Monday’s announceme­nt that land border crossings between Canada and the U.S. will remain largely closed for another month, until at least Nov. 21, was no surprise to local businesspe­ople, said Dolores Fabiano, executive director of South Niagara Chambers of Commerce.

“I think everyone has been pretty consistent with the message that safety comes first,” she said.

“I think all our businesses are on the same page where, yes, we want to get the border reopened and we need to get it reopened, but that can’t come at the (expense) of the health and safety of our people.”

Since the border was closed March 21 to contain the spread of COVID-19, crossing by vehicle has been limited to people performing essential work between the two countries, with some exemptions on compassion­ate grounds.

“The numbers have really been rising in the U.S.,” said Fabiano, noting Canada is also facing a second wave of the coronaviru­s.

“I think everybody was hoping that we could get it — especially on that side — better under control, and it just hasn’t happened. It just hasn’t.”

On Monday, Canada had recorded about 198,000 total COVID-19 cases since the start of the year, and 9,760 deaths including just more than 3,000 in Ontario.

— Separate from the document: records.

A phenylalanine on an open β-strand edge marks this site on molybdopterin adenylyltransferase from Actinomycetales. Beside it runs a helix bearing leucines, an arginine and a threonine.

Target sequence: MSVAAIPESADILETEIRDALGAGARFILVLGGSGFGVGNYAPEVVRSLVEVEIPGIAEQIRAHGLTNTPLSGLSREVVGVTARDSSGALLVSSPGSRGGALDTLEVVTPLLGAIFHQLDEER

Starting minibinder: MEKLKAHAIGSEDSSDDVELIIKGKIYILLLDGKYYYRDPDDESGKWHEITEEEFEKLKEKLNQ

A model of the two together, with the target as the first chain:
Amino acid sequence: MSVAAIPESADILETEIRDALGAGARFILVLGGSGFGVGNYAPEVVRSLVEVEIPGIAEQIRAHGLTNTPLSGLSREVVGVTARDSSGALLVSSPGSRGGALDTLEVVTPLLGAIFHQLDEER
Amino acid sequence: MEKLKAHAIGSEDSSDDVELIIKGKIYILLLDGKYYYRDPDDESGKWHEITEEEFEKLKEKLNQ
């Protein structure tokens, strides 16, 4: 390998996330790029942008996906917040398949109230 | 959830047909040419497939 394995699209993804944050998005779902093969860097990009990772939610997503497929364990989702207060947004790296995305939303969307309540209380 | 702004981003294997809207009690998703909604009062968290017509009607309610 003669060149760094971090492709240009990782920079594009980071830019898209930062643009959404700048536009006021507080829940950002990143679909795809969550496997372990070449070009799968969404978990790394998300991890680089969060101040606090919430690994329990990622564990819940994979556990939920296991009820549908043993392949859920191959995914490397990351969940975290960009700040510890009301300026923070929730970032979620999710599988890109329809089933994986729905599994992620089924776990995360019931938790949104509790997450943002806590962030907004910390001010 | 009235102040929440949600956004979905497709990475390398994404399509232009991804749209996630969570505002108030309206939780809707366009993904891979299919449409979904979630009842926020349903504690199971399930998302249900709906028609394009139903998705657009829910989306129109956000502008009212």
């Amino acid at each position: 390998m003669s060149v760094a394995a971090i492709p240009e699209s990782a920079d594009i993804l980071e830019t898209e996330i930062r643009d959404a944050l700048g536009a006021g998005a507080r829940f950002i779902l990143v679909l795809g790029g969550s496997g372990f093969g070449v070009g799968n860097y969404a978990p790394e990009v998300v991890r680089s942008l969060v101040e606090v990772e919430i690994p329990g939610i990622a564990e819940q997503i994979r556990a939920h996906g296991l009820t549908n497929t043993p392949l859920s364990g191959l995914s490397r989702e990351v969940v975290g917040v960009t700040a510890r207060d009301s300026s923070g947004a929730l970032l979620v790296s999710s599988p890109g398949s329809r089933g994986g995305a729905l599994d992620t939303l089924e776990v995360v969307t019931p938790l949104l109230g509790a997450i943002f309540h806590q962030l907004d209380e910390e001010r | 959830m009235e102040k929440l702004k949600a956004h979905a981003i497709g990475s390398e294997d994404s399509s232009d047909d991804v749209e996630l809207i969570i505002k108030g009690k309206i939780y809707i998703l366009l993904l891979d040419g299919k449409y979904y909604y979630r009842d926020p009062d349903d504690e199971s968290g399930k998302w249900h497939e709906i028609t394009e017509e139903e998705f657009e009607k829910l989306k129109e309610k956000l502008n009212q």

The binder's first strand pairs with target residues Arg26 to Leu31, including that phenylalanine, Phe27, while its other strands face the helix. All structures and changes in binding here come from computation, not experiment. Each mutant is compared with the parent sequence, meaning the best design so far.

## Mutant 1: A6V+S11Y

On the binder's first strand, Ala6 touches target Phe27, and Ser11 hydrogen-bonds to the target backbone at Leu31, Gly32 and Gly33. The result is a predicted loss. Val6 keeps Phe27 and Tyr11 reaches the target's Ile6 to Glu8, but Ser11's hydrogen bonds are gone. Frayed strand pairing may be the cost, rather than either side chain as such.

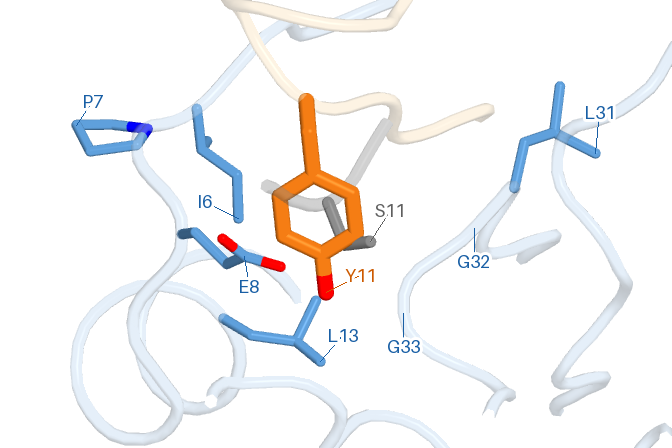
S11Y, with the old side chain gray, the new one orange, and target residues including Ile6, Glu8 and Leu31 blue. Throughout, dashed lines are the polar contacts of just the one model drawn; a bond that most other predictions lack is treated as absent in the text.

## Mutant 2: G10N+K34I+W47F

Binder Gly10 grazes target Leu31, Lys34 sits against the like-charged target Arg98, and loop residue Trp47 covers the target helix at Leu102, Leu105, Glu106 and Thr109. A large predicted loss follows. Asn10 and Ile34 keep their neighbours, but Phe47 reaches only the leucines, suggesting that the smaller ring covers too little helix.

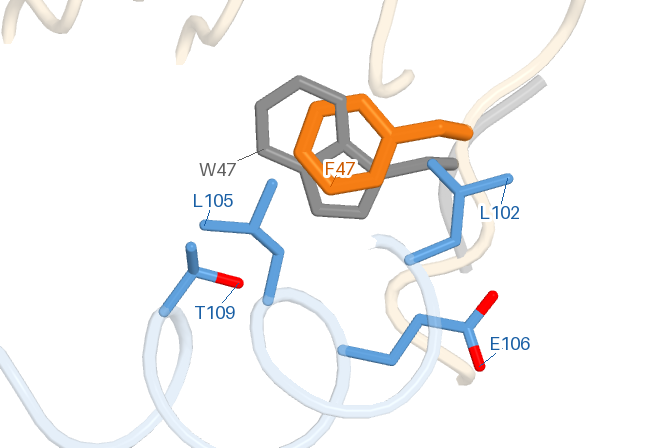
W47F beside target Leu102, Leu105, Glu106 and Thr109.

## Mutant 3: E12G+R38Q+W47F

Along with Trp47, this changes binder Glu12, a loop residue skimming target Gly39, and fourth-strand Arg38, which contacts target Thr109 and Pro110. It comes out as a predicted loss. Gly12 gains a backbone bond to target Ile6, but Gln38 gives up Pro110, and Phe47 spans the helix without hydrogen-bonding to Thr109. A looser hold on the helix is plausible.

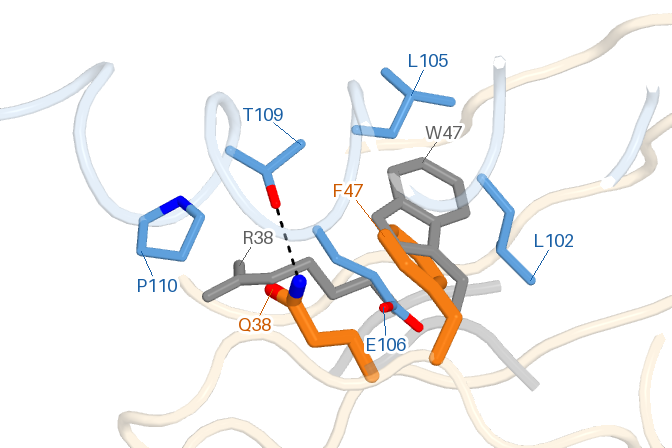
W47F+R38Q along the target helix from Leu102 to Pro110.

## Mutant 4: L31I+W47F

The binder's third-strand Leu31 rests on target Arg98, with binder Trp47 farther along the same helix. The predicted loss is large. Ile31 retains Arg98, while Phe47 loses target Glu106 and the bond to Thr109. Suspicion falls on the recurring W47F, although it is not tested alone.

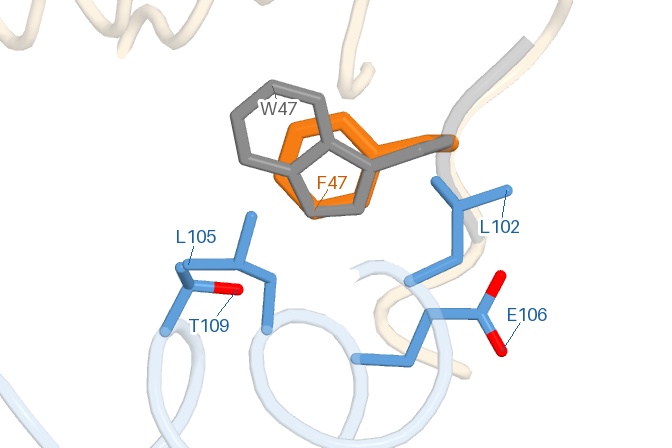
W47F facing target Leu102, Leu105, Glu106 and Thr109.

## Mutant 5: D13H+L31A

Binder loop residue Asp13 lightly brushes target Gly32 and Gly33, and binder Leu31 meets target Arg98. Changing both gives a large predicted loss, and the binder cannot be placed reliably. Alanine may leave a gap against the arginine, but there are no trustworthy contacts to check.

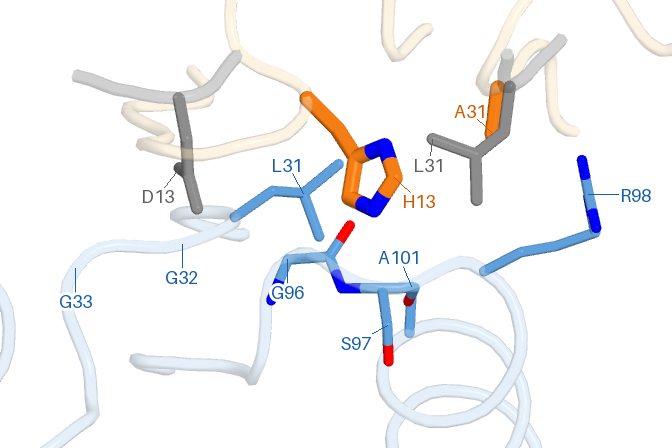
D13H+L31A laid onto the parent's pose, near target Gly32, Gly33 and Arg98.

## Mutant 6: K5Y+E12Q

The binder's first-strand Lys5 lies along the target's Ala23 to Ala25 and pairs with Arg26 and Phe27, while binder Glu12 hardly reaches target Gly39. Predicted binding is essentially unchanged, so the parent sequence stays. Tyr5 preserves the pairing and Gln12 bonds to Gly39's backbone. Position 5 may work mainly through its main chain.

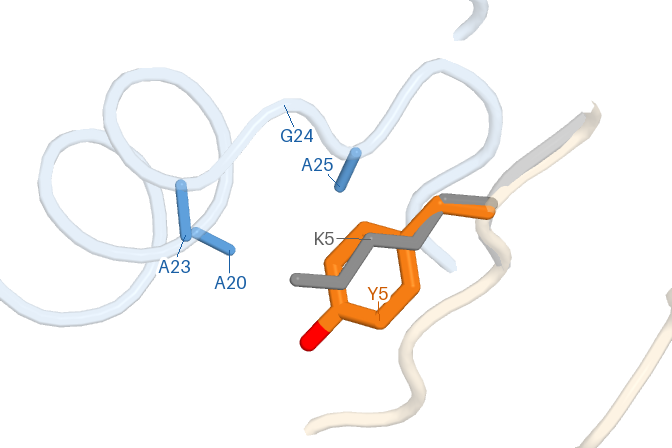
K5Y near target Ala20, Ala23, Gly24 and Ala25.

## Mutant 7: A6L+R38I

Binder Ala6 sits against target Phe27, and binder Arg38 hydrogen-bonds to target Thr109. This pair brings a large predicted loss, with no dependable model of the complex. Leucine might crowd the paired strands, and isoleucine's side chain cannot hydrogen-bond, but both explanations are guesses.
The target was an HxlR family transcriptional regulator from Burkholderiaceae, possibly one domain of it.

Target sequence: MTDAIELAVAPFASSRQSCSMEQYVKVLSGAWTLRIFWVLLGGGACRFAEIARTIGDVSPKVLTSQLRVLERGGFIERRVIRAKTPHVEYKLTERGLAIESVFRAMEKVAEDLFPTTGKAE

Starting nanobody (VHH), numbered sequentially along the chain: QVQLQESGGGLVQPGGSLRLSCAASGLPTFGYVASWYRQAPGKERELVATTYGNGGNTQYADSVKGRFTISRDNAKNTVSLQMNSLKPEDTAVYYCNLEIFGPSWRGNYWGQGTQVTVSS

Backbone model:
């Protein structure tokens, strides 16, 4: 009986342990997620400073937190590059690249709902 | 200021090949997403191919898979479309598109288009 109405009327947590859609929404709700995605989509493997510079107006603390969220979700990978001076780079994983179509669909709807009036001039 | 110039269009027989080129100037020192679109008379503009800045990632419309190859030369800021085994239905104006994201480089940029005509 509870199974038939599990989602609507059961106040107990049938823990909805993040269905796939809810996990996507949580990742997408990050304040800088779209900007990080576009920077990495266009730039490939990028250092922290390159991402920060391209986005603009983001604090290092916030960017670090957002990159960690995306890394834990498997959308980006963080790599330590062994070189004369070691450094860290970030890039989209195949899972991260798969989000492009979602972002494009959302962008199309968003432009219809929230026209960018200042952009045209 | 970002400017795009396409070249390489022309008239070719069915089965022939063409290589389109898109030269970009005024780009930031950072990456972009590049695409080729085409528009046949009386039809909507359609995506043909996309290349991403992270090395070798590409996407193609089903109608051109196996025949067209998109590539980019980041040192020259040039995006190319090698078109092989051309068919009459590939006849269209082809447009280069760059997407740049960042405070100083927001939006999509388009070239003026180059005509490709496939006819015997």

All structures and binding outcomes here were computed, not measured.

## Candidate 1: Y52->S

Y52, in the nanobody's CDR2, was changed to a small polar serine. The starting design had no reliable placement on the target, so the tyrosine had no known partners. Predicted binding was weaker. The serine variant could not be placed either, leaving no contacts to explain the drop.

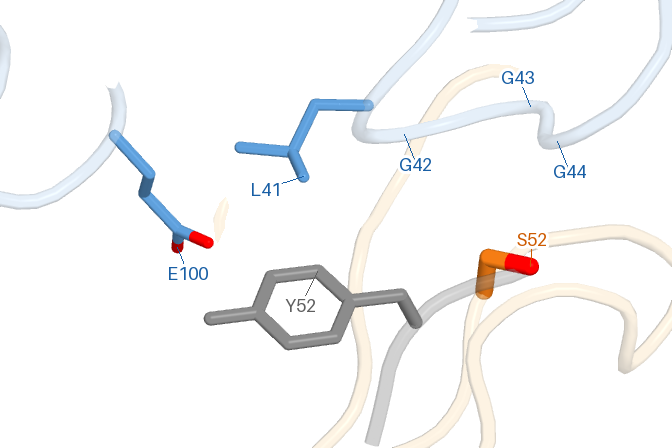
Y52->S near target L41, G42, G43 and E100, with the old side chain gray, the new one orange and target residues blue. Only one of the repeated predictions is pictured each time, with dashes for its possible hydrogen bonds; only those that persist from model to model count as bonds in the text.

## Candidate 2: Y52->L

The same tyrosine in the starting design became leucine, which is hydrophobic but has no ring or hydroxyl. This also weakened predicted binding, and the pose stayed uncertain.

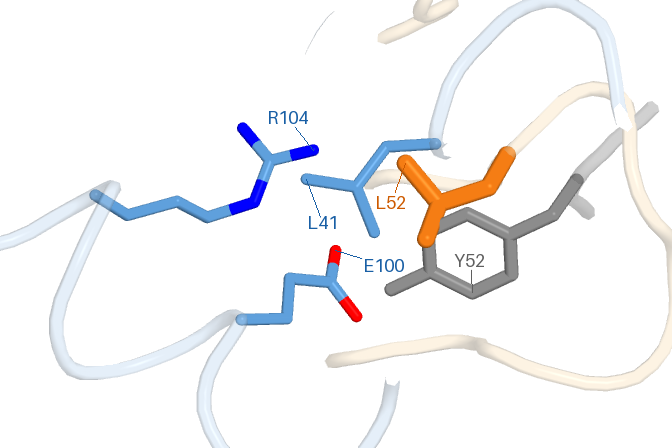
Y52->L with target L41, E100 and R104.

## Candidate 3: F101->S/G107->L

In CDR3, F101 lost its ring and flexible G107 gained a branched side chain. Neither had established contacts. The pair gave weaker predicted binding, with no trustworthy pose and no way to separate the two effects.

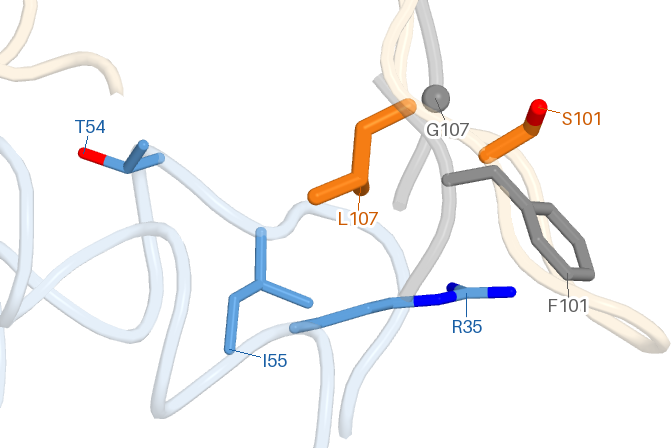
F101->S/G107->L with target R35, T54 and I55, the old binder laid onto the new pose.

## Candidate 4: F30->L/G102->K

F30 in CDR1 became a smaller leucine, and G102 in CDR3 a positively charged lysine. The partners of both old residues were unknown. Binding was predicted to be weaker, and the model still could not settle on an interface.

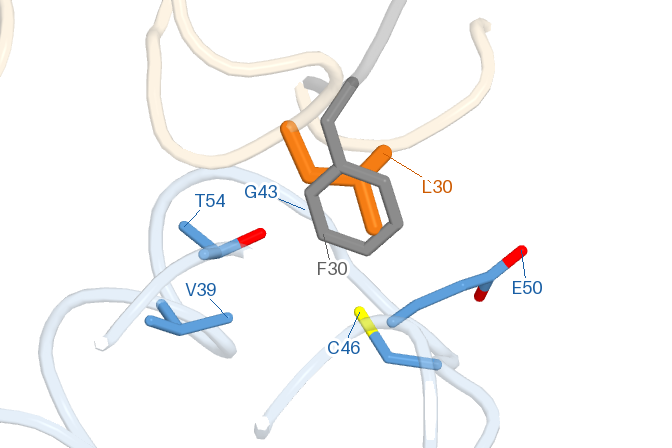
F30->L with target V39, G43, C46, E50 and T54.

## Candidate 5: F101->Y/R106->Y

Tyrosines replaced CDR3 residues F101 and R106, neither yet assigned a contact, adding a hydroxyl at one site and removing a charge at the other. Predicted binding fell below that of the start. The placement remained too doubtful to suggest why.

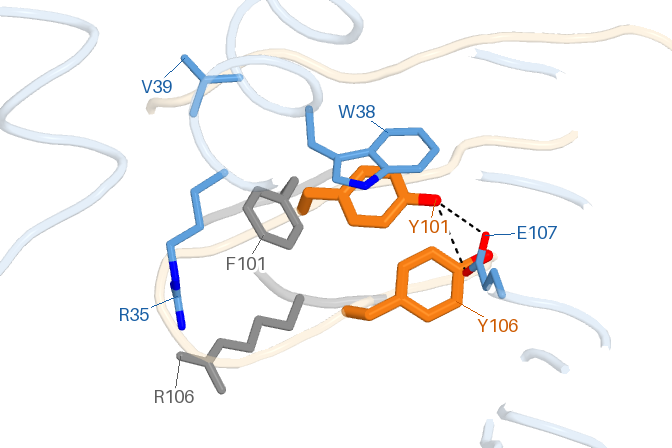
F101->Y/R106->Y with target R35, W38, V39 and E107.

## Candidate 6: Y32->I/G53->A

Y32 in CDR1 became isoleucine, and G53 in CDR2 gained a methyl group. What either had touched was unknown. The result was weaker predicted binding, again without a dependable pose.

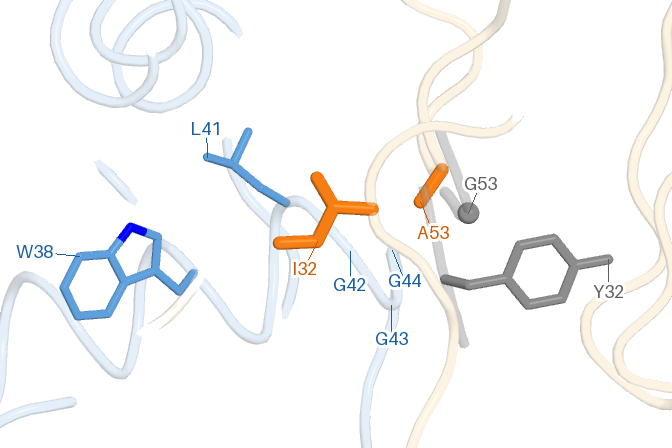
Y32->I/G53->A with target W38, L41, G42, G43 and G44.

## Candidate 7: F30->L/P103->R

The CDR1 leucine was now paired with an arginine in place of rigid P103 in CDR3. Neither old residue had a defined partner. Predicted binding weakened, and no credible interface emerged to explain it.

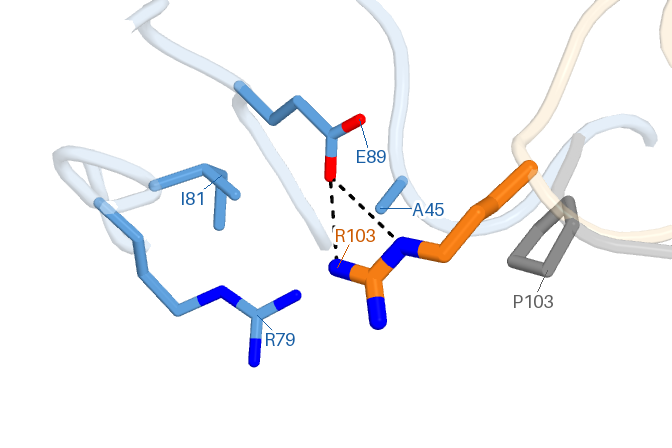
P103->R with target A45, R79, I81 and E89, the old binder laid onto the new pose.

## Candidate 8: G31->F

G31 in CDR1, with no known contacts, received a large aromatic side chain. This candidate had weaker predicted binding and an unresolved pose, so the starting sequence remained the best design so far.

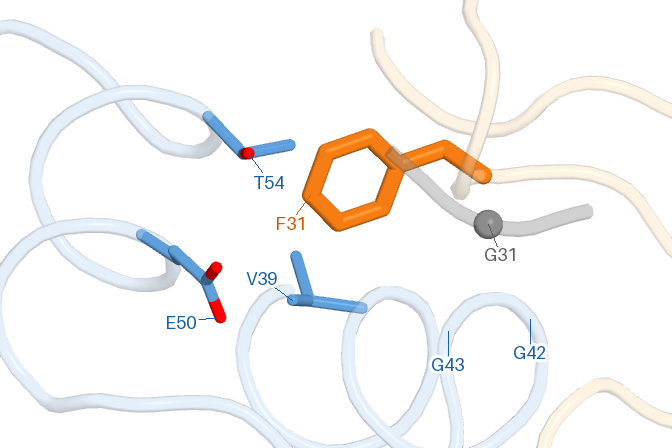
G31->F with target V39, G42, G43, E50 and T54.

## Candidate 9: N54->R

The U.S. has had nearly 8.2 million cases so far, and nearly 220,000 deaths including 33,000 in New York state.

On this side of the Niagara River, there have been 1,268 positive cases and 68 deaths, according to Niagara Region Public Health.

On the American side, Erie County — with a population roughly twice the size of Niagara’s — had reported 12,414 cases as of Monday and 708 deaths, according to the county website.

Fabiano said she has heard from some owners who fear their businesses might not survive if Niagara’s caseload continues to grow and it is put back into some sort of modified economic lockdown.

“So we’re hoping like heck it doesn’t come to that,” she added.

The impact of seven months of travel restrictio­ns is being felt at both of Niagara’s border bridges.

At the Peace Bridge, non-commercial traffic is down about 75 per cent this year, according to its website.

Not including trucks, at the Queenston-Lewiston Bridge only 7,706 automobile­s crossed U.S.-bound in September. Just four buses entered the U.S. via that bridge last month.

That pales compared to September 2019, when 118,358 automobile­s and 306 buses made the same trip.

 ?? JULIE JOCSAK TORSTAR ?? Recreation­al traffic on the Rainbow Bridge and other Niagara crossings is down sharply since restrictio­ns were placed on internatio­nal travel March 21.
JULIE JOCSAK TORSTAR Recreation­al traffic on the Rainbow Bridge and other Niagara crossings is down sharply since restrictio­ns were placed on internatio­nal travel March 21.